**ACTION ITEM**
Copy each line of the material beneath that holds the word "chain".

**DATA UNDER STUDY**
□ □ □ □ □ □ □

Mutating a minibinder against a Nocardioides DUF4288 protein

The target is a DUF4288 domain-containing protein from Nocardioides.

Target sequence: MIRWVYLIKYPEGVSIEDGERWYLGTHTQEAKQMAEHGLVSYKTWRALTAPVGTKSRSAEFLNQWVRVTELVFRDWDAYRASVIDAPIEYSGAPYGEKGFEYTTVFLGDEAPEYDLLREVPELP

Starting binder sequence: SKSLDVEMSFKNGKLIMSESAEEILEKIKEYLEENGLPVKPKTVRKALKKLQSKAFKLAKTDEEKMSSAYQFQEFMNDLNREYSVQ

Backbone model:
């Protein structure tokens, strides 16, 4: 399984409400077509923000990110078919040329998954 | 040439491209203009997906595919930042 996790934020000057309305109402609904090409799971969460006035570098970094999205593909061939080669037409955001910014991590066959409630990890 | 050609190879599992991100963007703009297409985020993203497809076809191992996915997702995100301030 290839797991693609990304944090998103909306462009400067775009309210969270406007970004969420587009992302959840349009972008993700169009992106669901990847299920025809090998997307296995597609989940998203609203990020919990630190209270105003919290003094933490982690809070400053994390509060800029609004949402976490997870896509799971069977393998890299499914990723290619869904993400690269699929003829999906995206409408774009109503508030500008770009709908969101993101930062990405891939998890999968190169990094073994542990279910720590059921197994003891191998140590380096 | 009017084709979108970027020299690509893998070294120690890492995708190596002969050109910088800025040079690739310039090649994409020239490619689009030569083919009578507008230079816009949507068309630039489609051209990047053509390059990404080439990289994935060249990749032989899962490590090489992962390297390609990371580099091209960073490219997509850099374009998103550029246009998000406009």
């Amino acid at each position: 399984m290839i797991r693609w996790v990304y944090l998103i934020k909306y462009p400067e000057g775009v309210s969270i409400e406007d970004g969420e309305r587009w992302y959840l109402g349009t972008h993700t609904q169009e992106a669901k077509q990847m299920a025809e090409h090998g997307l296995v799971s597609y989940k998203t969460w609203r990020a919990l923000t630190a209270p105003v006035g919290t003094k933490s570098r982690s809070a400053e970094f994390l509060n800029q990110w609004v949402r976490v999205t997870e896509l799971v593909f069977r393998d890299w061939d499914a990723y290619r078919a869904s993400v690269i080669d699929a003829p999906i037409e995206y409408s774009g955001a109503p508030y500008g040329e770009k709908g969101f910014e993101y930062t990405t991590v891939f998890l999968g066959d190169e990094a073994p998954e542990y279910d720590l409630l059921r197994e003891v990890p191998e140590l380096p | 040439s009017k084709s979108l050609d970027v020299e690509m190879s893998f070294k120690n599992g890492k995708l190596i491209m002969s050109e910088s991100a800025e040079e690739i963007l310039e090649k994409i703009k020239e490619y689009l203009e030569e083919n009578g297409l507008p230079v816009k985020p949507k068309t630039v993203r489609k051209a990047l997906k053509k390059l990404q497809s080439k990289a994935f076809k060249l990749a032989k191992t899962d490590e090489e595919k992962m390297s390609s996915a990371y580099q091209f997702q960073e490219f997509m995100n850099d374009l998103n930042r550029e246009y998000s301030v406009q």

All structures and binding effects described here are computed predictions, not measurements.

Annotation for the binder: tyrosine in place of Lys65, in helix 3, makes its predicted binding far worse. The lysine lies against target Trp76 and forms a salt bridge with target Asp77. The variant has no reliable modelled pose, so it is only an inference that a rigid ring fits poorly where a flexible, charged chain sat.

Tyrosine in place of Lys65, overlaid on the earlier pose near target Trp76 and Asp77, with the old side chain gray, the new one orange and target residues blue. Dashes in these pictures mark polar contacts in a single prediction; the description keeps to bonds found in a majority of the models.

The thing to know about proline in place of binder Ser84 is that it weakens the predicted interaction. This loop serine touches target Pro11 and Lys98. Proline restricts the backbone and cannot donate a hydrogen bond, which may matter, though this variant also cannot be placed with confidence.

□ □ □ □ □ □ □

**SOLUTION TO THIS TASK**
Annotation for the binder: tyrosine in place of Lys65, in helix 3, makes its predicted binding far worse. The lysine lies against target Trp76 and forms a salt bridge with target Asp77. The variant has no reliable modelled pose, so it is only an inference that a rigid ring fits poorly where a flexible, charged chain sat.
Tyrosine in place of Lys65, overlaid on the earlier pose near target Trp76 and Asp77, with the old side chain gray, the new one orange and target residues blue. Dashes in these pictures mark polar contacts in a single prediction; the description keeps to bonds found in a majority of the models.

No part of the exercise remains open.